*Task goal*
Verbatim copy without images: return all of the data as it stands.
----------------
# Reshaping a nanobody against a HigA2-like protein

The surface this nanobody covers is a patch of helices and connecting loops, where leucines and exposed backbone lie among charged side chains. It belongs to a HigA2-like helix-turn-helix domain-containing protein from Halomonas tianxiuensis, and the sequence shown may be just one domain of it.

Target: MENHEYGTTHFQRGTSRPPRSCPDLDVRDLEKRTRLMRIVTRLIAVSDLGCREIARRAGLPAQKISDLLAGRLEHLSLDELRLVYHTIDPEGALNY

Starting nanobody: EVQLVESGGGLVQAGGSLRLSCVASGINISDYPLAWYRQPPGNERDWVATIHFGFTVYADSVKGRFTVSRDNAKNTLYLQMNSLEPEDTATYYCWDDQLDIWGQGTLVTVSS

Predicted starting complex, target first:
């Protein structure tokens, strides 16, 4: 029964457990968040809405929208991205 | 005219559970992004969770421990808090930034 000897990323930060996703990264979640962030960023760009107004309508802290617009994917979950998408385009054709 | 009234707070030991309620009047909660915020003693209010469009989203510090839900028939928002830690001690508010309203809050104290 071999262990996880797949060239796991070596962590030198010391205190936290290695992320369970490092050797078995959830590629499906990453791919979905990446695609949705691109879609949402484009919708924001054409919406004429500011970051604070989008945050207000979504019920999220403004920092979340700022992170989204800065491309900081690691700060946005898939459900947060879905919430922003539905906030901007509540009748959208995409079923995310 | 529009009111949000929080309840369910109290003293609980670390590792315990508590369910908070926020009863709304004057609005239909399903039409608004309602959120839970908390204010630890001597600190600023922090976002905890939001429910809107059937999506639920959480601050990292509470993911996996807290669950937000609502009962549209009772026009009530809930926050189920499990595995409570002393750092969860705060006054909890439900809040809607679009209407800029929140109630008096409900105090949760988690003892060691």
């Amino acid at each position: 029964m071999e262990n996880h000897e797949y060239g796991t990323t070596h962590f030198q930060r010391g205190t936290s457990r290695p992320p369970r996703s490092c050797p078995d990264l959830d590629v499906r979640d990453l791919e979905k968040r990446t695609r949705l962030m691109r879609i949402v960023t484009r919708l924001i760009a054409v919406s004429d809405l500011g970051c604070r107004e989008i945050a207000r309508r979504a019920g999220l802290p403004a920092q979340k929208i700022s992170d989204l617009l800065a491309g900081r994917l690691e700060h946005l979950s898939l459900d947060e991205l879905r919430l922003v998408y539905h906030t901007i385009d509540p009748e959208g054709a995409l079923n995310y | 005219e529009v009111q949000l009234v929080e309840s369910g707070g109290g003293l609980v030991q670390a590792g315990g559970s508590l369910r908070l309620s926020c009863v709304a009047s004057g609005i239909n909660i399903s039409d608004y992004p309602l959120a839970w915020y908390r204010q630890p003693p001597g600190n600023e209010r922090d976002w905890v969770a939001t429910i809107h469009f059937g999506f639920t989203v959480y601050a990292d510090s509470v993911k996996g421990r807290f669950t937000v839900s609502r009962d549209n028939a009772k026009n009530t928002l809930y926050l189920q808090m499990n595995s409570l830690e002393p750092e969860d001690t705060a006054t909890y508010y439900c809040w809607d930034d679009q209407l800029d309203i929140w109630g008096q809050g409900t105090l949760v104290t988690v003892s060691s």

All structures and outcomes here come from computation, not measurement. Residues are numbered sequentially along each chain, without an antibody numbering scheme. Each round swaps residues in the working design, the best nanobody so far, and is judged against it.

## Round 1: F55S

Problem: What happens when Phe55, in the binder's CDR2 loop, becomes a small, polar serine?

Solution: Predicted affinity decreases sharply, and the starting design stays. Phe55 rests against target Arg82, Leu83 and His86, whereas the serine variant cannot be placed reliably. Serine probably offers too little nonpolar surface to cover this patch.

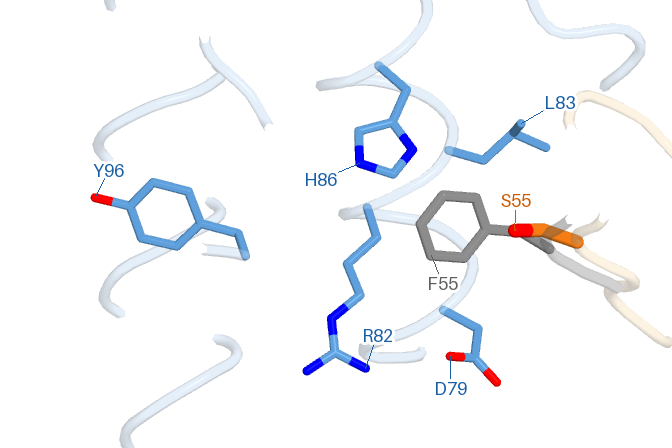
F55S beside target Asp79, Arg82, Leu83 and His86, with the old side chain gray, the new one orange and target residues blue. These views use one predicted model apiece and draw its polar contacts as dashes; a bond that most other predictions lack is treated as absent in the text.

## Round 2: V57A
----------------
*Expected answer*
# Reshaping a nanobody against a HigA2-like protein

The surface this nanobody covers is a patch of helices and connecting loops, where leucines and exposed backbone lie among charged side chains. It belongs to a HigA2-like helix-turn-helix domain-containing protein from Halomonas tianxiuensis, and the sequence shown may be just one domain of it.

Target: MENHEYGTTHFQRGTSRPPRSCPDLDVRDLEKRTRLMRIVTRLIAVSDLGCREIARRAGLPAQKISDLLAGRLEHLSLDELRLVYHTIDPEGALNY

Starting nanobody: EVQLVESGGGLVQAGGSLRLSCVASGINISDYPLAWYRQPPGNERDWVATIHFGFTVYADSVKGRFTVSRDNAKNTLYLQMNSLEPEDTATYYCWDDQLDIWGQGTLVTVSS

Predicted starting complex, target first:
């Protein structure tokens, strides 16, 4: 029964457990968040809405929208991205 | 005219559970992004969770421990808090930034 000897990323930060996703990264979640962030960023760009107004309508802290617009994917979950998408385009054709 | 009234707070030991309620009047909660915020003693209010469009989203510090839900028939928002830690001690508010309203809050104290 071999262990996880797949060239796991070596962590030198010391205190936290290695992320369970490092050797078995959830590629499906990453791919979905990446695609949705691109879609949402484009919708924001054409919406004429500011970051604070989008945050207000979504019920999220403004920092979340700022992170989204800065491309900081690691700060946005898939459900947060879905919430922003539905906030901007509540009748959208995409079923995310 | 529009009111949000929080309840369910109290003293609980670390590792315990508590369910908070926020009863709304004057609005239909399903039409608004309602959120839970908390204010630890001597600190600023922090976002905890939001429910809107059937999506639920959480601050990292509470993911996996807290669950937000609502009962549209009772026009009530809930926050189920499990595995409570002393750092969860705060006054909890439900809040809607679009209407800029929140109630008096409900105090949760988690003892060691």
């Amino acid at each position: 029964m071999e262990n996880h000897e797949y060239g796991t990323t070596h962590f030198q930060r010391g205190t936290s457990r290695p992320p369970r996703s490092c050797p078995d990264l959830d590629v499906r979640d990453l791919e979905k968040r990446t695609r949705l962030m691109r879609i949402v960023t484009r919708l924001i760009a054409v919406s004429d809405l500011g970051c604070r107004e989008i945050a207000r309508r979504a019920g999220l802290p403004a920092q979340k929208i700022s992170d989204l617009l800065a491309g900081r994917l690691e700060h946005l979950s898939l459900d947060e991205l879905r919430l922003v998408y539905h906030t901007i385009d509540p009748e959208g054709a995409l079923n995310y | 005219e529009v009111q949000l009234v929080e309840s369910g707070g109290g003293l609980v030991q670390a590792g315990g559970s508590l369910r908070l309620s926020c009863v709304a009047s004057g609005i239909n909660i399903s039409d608004y992004p309602l959120a839970w915020y908390r204010q630890p003693p001597g600190n600023e209010r922090d976002w905890v969770a939001t429910i809107h469009f059937g999506f639920t989203v959480y601050a990292d510090s509470v993911k996996g421990r807290f669950t937000v839900s609502r009962d549209n028939a009772k026009n009530t928002l809930y926050l189920q808090m499990n595995s409570l830690e002393p750092e969860d001690t705060a006054t909890y508010y439900c809040w809607d930034d679009q209407l800029d309203i929140w109630g008096q809050g409900t105090l949760v104290t988690v003892s060691s």

All structures and outcomes here come from computation, not measurement. Residues are numbered sequentially along each chain, without an antibody numbering scheme. Each round swaps residues in the working design, the best nanobody so far, and is judged against it.

## Round 1: F55S

Problem: What happens when Phe55, in the binder's CDR2 loop, becomes a small, polar serine?

Solution: Predicted affinity decreases sharply, and the starting design stays. Phe55 rests against target Arg82, Leu83 and His86, whereas the serine variant cannot be placed reliably. Serine probably offers too little nonpolar surface to cover this patch.

F55S beside target Asp79, Arg82, Leu83 and His86, with the old side chain gray, the new one orange and target residues blue. These views use one predicted model apiece and draw its polar contacts as dashes; a bond that most other predictions lack is treated as absent in the text.

## Round 2: V57A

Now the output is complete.